Schibsted has agreed not to undertake a further issue or sale of B-shares or

securities convertible into such shares for a period of 90 days following

settlement of the Offering with the Managers, subject to customary exceptions.

For further information, please contact:

Trond Berger, CFO. Tel: +47 916 86 695

Oslo, 21 November 2017

Schibsted ASA

Jo Christian Steigedal

Head of Investor Relations

In any EEA Member State that has implemented Directive 2003/71/EC (such

Directive and amendments thereto, including Directive 2010/73/EU together with

any applicable implementing measures in the relevant home Member State, the

"Prospectus Directive"), this communication is only addressed to and directed at

qualified investors in that Member State within the meaning of the Prospectus

Directive.

In addition, in the United Kingdom, this announcement is not being distributed,

nor has it been approved for the purposes of Section 21 of the Financial

Services and Markets Act 2000 ("FSMA"), by a person authorised under FSMA and is

directed only at persons (i) who are persons having professional experience in

matters relating to investments who fall within the definition of "investment

professionals" in Article 19(5) of the Financial Services and Markets Act 2000

(Financial Promotion) Order 2005, as amended (the "Order"), or (ii) persons who

are high net worth entities falling within Article 49(2)(a) to (d) of the Order,

or (iii) other persons to whom it may lawfully be communicated ("relevant

persons"). Under no circumstances should persons who are not relevant persons

rely or act upon the contents of this announcement. Any investment or investment

activity to which this announcement relates in the United Kingdom is available

only to, and will be engaged only with, relevant persons.

This announcement is not an offer for sale of securities in the United States.
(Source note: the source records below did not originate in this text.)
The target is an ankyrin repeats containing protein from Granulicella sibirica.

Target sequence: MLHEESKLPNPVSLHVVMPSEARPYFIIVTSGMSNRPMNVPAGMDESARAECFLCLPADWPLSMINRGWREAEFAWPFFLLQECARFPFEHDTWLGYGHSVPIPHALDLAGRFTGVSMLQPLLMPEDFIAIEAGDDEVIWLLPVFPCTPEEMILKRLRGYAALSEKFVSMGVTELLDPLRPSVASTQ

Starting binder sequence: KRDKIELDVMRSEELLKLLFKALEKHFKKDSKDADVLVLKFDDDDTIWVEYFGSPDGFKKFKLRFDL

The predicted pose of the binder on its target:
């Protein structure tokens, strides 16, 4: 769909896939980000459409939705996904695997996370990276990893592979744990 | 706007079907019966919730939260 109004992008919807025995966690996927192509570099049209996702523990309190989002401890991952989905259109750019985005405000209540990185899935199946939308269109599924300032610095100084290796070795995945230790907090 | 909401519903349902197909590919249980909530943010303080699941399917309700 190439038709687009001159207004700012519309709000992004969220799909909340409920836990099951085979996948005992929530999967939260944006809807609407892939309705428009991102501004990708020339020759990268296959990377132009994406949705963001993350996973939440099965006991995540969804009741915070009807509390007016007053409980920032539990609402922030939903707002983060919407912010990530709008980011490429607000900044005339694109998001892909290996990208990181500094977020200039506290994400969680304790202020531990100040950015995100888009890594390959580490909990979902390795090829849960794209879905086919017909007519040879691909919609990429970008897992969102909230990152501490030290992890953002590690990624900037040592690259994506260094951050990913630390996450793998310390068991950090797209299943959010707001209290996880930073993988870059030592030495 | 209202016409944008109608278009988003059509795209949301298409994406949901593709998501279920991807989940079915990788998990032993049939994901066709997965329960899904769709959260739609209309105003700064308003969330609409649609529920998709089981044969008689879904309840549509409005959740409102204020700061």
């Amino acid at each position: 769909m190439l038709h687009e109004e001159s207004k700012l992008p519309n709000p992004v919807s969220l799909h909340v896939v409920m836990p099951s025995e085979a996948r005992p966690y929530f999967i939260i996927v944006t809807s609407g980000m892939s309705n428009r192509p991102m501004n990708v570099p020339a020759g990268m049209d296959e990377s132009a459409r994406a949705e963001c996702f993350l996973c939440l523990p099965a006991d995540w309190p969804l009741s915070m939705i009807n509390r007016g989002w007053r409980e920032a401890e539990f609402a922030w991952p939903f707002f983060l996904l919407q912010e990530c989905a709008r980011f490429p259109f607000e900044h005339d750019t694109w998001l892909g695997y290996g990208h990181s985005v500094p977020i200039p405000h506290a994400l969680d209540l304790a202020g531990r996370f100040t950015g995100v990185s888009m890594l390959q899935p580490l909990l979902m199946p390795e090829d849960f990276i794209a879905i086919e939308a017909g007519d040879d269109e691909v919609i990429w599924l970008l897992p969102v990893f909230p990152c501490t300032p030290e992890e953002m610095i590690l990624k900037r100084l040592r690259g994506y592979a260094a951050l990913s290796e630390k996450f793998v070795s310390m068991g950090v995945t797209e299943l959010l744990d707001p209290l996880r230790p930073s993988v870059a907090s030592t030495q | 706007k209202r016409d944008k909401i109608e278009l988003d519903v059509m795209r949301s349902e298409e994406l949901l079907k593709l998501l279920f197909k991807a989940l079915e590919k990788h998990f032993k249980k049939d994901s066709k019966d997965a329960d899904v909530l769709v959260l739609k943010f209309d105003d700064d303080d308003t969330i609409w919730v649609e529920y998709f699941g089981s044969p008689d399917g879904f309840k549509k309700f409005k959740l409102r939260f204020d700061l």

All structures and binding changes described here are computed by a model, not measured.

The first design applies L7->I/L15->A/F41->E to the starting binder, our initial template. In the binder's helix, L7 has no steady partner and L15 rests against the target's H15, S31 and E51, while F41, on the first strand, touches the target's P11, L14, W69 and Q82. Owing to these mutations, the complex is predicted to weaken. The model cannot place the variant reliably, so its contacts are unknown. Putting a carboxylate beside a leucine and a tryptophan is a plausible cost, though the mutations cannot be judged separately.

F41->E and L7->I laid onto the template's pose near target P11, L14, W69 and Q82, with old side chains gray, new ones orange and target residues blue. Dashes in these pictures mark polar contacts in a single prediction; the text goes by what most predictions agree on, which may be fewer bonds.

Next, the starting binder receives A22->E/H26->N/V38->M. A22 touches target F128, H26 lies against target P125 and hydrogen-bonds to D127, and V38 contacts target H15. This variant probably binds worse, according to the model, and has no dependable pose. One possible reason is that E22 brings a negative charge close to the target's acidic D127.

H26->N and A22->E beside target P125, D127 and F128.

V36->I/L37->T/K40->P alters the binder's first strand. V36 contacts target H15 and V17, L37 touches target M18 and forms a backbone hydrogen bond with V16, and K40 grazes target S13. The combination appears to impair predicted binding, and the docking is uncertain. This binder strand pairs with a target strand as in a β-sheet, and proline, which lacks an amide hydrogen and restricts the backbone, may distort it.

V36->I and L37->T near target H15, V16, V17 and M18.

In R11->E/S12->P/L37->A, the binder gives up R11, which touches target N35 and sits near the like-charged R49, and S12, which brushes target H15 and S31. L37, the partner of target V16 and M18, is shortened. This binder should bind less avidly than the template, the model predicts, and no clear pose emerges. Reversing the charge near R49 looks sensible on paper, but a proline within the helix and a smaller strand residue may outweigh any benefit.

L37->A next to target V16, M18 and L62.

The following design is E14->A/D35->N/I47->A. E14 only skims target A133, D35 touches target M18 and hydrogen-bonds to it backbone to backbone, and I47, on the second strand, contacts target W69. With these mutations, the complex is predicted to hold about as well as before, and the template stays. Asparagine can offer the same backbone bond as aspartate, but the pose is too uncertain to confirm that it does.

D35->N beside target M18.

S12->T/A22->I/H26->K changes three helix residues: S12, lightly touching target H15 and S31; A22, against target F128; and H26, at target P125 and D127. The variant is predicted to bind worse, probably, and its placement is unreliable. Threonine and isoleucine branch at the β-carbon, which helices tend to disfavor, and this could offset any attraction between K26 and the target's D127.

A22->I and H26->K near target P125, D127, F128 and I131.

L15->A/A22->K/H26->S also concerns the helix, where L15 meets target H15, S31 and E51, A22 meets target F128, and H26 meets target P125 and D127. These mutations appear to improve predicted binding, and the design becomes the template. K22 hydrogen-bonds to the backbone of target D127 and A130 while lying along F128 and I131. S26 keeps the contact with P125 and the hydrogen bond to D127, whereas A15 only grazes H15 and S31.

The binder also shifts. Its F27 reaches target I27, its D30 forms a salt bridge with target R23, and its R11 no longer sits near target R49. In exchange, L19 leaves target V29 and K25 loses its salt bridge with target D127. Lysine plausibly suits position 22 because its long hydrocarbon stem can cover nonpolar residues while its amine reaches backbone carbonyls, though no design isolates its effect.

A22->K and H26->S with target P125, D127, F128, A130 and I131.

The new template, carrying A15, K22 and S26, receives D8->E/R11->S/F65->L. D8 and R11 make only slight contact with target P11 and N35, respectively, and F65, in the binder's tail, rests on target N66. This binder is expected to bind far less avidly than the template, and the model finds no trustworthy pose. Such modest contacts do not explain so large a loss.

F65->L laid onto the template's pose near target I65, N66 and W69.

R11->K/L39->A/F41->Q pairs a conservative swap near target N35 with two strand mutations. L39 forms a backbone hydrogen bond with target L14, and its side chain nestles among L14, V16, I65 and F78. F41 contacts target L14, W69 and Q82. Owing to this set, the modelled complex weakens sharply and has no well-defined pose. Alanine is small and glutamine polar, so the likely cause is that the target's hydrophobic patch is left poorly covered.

Securities may not be offered or sold in the United States absent registration

with the United States Securities and Exchange Commission or an exemption from

registration under the U.S. Securities Act of 1933, as amended. Schibsted ASA

does not intend to register any part of the offering in the United States or to

conduct a public offering in the United States of the shares to which this

announcement relates.

This information is subject to the disclosure requirements pursuant to section

5 -12 of the Norwegian Securities Trading Act.